Minibatch learning and variations of Gradient Descent

Minibatch learning in neural networks is akin to dancers learning a complex routine by breaking it down into smaller, manageable sections. This approach allows both the dancers and the neural network to focus on incremental improvement, receiving frequent feedback, and gradually mastering the task through repeated practice.

Just as the routine for dancers is divided into smaller sections to practice each section separately, the training data is divided into smaller subsets of the dataset, i.e., the mini batches.

By dividing, the dancers focus on perfecting one section at a time, the network trains on one minibatch at a time, updating its weights after each minibatch rather than waiting to process the entire dataset. This can lead to faster convergence.

Once all sections are practiced and perfected, the dancers combine them to perform the entire routine, continuously refining their performance. Similarly, after training on all minibatches (completing one epoch), the network has effectively seen the entire dataset. This process is repeated over multiple epochs to further refine the model.

A common batch size in training neural networks is 32 or 64. Batch sizes are often powers of 2 (such as 32 or 64) because computers think in binary, not decimal.

Variants of Gradient Descent

Before continuing, one can review the basics of Gradient Descent. The following are some popular variants of Gradient Descent

Batch Gradient Descent

  • Description: Uses the entire dataset to compute the gradient at each step.
  • Pros: Converges to the global minimum for convex functions.
  • Cons: Computationally expensive for large datasets.

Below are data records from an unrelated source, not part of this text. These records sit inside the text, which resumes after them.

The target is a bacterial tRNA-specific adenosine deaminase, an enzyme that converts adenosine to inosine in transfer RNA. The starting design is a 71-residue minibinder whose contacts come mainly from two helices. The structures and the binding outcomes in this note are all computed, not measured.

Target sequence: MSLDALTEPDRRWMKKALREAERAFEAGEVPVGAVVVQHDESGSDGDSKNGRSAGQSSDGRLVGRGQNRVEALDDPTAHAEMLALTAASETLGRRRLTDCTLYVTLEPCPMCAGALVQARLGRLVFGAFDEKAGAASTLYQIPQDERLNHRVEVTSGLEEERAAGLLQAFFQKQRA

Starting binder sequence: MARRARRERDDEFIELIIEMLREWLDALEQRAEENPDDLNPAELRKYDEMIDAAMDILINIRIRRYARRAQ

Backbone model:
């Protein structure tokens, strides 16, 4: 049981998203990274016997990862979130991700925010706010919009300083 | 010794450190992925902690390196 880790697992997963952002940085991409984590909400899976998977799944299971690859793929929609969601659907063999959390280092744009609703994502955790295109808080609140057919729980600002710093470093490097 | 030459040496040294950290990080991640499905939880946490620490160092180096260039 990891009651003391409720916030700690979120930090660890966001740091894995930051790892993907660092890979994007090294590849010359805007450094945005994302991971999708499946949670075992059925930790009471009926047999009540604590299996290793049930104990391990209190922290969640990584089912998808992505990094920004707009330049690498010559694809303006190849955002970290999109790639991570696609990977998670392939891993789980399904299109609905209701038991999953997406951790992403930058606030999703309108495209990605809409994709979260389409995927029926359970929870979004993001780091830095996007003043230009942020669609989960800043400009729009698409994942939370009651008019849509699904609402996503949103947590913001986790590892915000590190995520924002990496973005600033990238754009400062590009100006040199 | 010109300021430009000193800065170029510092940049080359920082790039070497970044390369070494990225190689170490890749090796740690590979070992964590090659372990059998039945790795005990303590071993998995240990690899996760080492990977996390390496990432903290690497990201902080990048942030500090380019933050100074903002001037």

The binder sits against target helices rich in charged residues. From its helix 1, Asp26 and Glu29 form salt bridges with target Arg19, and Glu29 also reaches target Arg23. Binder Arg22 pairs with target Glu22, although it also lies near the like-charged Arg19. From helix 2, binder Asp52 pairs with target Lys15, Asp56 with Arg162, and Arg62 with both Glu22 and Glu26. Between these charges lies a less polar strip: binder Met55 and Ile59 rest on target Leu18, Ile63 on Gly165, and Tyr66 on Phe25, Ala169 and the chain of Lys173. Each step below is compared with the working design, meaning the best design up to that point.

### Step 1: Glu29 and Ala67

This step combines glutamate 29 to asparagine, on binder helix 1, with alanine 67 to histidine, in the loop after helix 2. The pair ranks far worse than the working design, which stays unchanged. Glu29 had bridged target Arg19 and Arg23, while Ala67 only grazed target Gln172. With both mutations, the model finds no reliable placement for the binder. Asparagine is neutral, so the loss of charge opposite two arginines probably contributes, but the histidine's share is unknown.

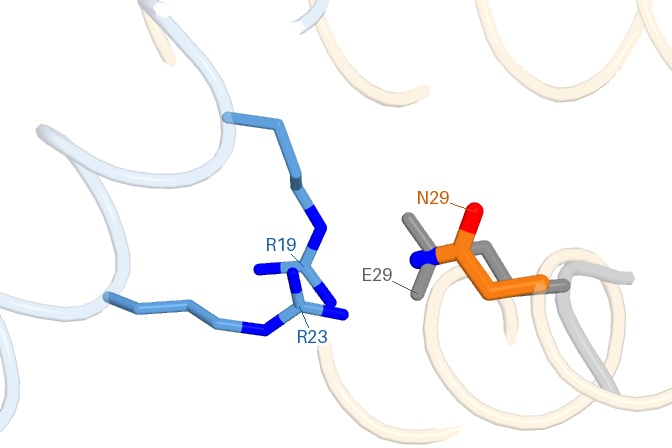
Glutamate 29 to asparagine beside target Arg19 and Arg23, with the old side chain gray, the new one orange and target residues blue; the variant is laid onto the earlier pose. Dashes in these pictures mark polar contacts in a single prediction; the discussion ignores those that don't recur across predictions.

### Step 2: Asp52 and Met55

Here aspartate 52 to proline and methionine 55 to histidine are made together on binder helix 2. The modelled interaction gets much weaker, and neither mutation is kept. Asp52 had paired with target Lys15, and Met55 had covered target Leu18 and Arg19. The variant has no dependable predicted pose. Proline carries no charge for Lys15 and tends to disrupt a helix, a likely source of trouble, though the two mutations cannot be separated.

Stochastic Gradient Descent (SGD)

  • Description: Stochastic Gradient Descent (SGD) uses one randomly chosen data point (or a few data points) to compute the gradient at each step. This means more updates, i.e., faster. However, it’s like climbing down a mountain, looking only at your steps, not the scene around you. So, the steps can be noisy and may zigzag, not always taking you smoothly downhill.
  • Pros: Faster and can escape local minima due to its noisy updates.
  • Cons: Noisy updates can cause the loss function to fluctuate.

Mini-batch Gradient Descent

  • Description: Uses a small random subset (mini-batch) of the dataset to compute the gradient at each step.
  • Pros: Balances the efficiency of batch gradient descent and the robustness of SGD.
  • Cons: Requires tuning of the mini-batch size.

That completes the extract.